Молодой Блейк вернулся в Провиденс зимой 1934/35 года и поселился на верхнем этаже респектабельного особняка в поросшем травой дворике близ Колледж-стрит — на гребне высокого восточного холма неподалеку от кампуса Брауновского университета, за мраморным зданием библиотеки Джона Хея. Это было уютное, очаровательное гнездышко, маленький садовый оазис патриархальной сельской старины, где на удобной крыше сарая грелись на солнышке громадные дружелюбные коты. Квадратное здание в георгианском стиле отличали все признаки архитектуры начала XIX века, в том числе крыша со световым фонарем и классический дверной проем с веерным резным орнаментом. А внутри — шестипанельные двери, широкие доски пола, витая лестница в колониальном стиле, белые каминные доски периода Адама [51]и внутренние покои, расположенные на три ступени ниже общего уровня.
Кабинет Блейка — просторная комната в юго-западной части дома — с одной стороны выходил на палисадник, а западные его окна, под одним из которых он поставил рабочий стол, смотрели вниз с гребня холма — оттуда открывался великолепный вид на море крыш нижнего города и на мистические закаты, пламенеющие на горизонте. Вдали поднимались пурпурные склоны сельского ландшафта. А на их фоне, на расстоянии примерно двух миль, призрачный горб Федерал-хилл щетинился нагромождениями крыш и шпилей: их далекие силуэты таинственно подрагивали, принимая фантастические формы в клубах дыма, плывущего над городом. Блейка не оставляло странное чувство, что он глядит сверху вниз на неведомый, эфемерный мир, который, чего доброго, растает, словно во сне, если попытаться отыскать его и вступить в него наяву.
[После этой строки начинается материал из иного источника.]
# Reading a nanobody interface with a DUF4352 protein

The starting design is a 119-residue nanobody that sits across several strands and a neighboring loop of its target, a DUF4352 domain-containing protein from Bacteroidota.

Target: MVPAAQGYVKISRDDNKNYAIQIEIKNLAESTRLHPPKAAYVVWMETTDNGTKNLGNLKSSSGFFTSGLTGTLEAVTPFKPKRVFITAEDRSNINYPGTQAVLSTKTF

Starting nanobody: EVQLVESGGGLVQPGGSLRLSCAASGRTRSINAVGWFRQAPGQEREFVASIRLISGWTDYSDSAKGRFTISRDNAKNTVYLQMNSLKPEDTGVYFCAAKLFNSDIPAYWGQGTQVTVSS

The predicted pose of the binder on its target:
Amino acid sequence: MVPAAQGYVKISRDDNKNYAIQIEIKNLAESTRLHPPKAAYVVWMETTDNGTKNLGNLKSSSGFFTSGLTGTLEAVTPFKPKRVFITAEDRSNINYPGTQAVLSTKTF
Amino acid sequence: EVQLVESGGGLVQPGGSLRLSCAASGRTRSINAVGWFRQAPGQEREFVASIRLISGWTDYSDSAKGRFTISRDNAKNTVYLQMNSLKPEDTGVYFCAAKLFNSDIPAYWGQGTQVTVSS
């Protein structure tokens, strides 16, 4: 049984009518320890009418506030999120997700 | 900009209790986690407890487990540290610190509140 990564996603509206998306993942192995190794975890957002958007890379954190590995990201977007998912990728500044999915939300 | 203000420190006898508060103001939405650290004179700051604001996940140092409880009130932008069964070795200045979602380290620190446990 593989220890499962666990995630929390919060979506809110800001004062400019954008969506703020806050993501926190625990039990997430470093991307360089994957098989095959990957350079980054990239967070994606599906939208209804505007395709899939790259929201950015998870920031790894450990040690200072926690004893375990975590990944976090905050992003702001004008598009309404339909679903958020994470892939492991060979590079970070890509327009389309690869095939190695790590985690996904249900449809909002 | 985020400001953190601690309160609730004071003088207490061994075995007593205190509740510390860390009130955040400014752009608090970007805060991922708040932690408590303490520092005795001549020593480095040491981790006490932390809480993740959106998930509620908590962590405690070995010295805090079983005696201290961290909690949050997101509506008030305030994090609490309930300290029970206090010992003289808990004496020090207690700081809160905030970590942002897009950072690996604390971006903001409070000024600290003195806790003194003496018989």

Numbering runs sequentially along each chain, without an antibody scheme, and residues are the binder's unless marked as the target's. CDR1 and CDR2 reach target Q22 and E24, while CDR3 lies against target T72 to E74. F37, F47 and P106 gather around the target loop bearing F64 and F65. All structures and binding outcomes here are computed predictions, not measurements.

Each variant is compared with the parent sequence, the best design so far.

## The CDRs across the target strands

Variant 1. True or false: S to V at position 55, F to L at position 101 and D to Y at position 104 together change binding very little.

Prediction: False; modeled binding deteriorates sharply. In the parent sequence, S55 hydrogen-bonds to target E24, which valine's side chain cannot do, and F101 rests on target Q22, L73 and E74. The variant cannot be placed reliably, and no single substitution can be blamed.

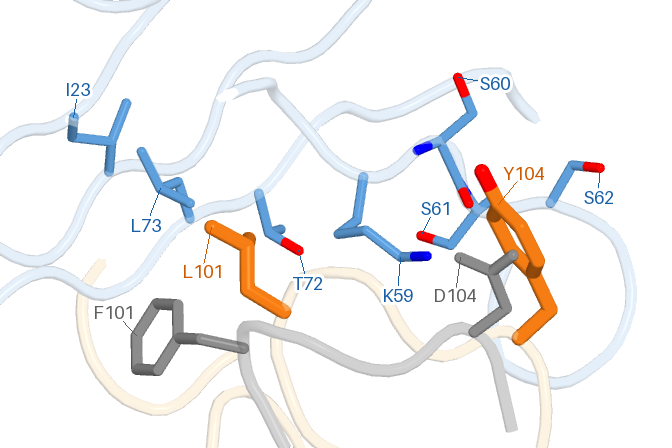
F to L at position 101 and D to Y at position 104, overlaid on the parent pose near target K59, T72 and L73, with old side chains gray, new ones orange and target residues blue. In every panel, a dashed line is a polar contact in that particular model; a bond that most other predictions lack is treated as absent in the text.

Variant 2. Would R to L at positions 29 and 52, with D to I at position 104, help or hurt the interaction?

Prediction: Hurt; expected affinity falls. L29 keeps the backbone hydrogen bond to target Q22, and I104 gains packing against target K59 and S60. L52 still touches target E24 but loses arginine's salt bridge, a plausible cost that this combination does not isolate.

Блейк выписал из дома большинство своих книг, приобрел антикварную мебель, соответствующую жилью, и обосновался в своем новом обиталище, дабы писать и рисовать, — жил он один и незамысловатое хозяйство вел сам. Его студия помещалась в северной мансарде, где благодаря стеклянной крыше освещение было превосходное. В течение первой зимы он создал пять лучших своих рассказов: «Подземный житель», «Лестница в склепе», «Шаггай», «В долине Пнат» и «Гурман со звезд» — и написал семь полотен, с изображением безымянных нечеловеческих монстров и совершенно чужеродных внеземных пейзажей.
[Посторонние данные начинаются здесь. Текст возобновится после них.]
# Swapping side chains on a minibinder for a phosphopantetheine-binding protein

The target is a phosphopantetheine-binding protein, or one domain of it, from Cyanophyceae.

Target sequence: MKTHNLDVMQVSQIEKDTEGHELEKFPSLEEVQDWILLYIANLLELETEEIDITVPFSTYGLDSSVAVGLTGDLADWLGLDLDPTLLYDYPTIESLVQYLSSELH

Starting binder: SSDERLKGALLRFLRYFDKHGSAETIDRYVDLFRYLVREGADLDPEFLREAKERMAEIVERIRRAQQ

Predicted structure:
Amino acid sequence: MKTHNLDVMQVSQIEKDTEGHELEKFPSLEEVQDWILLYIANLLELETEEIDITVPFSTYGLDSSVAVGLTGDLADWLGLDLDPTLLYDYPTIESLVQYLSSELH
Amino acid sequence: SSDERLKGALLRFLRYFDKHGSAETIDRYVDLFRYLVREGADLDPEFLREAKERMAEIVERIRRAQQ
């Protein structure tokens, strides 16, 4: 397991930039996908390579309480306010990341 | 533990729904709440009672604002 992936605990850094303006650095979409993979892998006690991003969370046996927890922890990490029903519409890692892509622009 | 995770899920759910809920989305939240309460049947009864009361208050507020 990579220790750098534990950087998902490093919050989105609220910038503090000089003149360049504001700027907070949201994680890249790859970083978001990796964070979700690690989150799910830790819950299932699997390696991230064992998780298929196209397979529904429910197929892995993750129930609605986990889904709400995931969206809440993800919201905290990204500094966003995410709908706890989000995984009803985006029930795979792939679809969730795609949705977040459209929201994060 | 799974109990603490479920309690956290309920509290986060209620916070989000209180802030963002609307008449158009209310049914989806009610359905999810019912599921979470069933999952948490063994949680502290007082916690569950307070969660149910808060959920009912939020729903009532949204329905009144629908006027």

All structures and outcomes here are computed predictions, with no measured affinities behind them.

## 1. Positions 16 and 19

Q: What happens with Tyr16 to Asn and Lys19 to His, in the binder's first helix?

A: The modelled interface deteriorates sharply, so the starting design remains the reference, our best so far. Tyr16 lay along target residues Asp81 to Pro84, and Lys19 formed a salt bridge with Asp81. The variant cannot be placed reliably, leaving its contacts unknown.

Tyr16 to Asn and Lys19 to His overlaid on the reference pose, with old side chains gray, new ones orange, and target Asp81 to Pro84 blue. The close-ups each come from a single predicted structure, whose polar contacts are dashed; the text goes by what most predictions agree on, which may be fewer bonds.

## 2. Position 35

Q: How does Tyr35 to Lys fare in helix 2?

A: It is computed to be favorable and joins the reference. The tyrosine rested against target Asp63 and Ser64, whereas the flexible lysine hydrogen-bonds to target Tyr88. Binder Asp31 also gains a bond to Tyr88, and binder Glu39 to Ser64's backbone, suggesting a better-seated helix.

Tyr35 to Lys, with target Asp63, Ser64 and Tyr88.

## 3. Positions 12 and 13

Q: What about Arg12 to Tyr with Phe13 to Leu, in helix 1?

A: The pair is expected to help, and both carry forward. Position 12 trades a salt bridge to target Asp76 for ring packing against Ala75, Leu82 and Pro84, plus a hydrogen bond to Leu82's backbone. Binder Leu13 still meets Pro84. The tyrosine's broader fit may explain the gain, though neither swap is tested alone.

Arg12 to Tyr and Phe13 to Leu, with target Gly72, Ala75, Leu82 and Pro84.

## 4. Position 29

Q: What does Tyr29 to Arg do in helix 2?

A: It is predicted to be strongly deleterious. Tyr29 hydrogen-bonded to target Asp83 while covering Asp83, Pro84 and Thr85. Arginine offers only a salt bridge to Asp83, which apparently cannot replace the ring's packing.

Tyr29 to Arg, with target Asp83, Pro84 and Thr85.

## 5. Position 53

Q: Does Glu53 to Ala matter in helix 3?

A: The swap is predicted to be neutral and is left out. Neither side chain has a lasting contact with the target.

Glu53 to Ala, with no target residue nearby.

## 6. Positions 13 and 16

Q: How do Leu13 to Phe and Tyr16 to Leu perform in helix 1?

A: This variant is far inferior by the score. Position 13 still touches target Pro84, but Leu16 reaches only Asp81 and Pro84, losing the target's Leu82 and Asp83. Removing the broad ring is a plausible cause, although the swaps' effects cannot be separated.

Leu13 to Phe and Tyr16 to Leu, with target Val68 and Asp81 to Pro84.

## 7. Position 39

На закате он частенько сиживал за столом и мечтательно созерцал западные виды: темные башни Мемориального зала сразу под домом, георгианскую колокольню над зданием суда, остроконечные шпицы деловой части города и мерцающий, венчанный шпилями холм вдалеке, неведомые улицы и лабиринты фронтонов которого так волновали его воображение. От нескольких местных знакомцев Блейк узнал, что на том склоне размещается обширный итальянский квартал, хотя дома по большей части остались с давних времен янки и ирландцев. Снова и снова Блейк наводил бинокль на этот призрачный, недосягаемый мир за клубящейся завесой дыма, высматривал отдельные крыши, и трубы, и шпицы, гадая, что за загадочные, любопытные тайны за ними скрываются. Даже сквозь окуляры оптического прибора Федерал-хилл казался иным, полумифическим царством, связанным с нереальными, непостижными чудесами Блейковых рассказов и картин. Это ощущение сохранялось еще долго после того, как холм тонул в фиолетовых, подсвеченных фонарями сумерках и вспыхивали прожектора здания суда и алый маяк «Индастриал Траст», превращая ночь в гротеск.
50
Рассказ впервые опубликован в журнале «Жуткие истории» («Weird Tales») в декабре 1936 г.
51
…белые каминные доски периода Адама… — Имеется в виду английский классический стиль, насыщенный античными формами, одним из ведущих законодателей которого был известный архитектор и дизайнер мебели Роберт Адам (1728–1792). Совместно с братом он основал фирму, которая специализировалась на оформлении интерьеров в целом.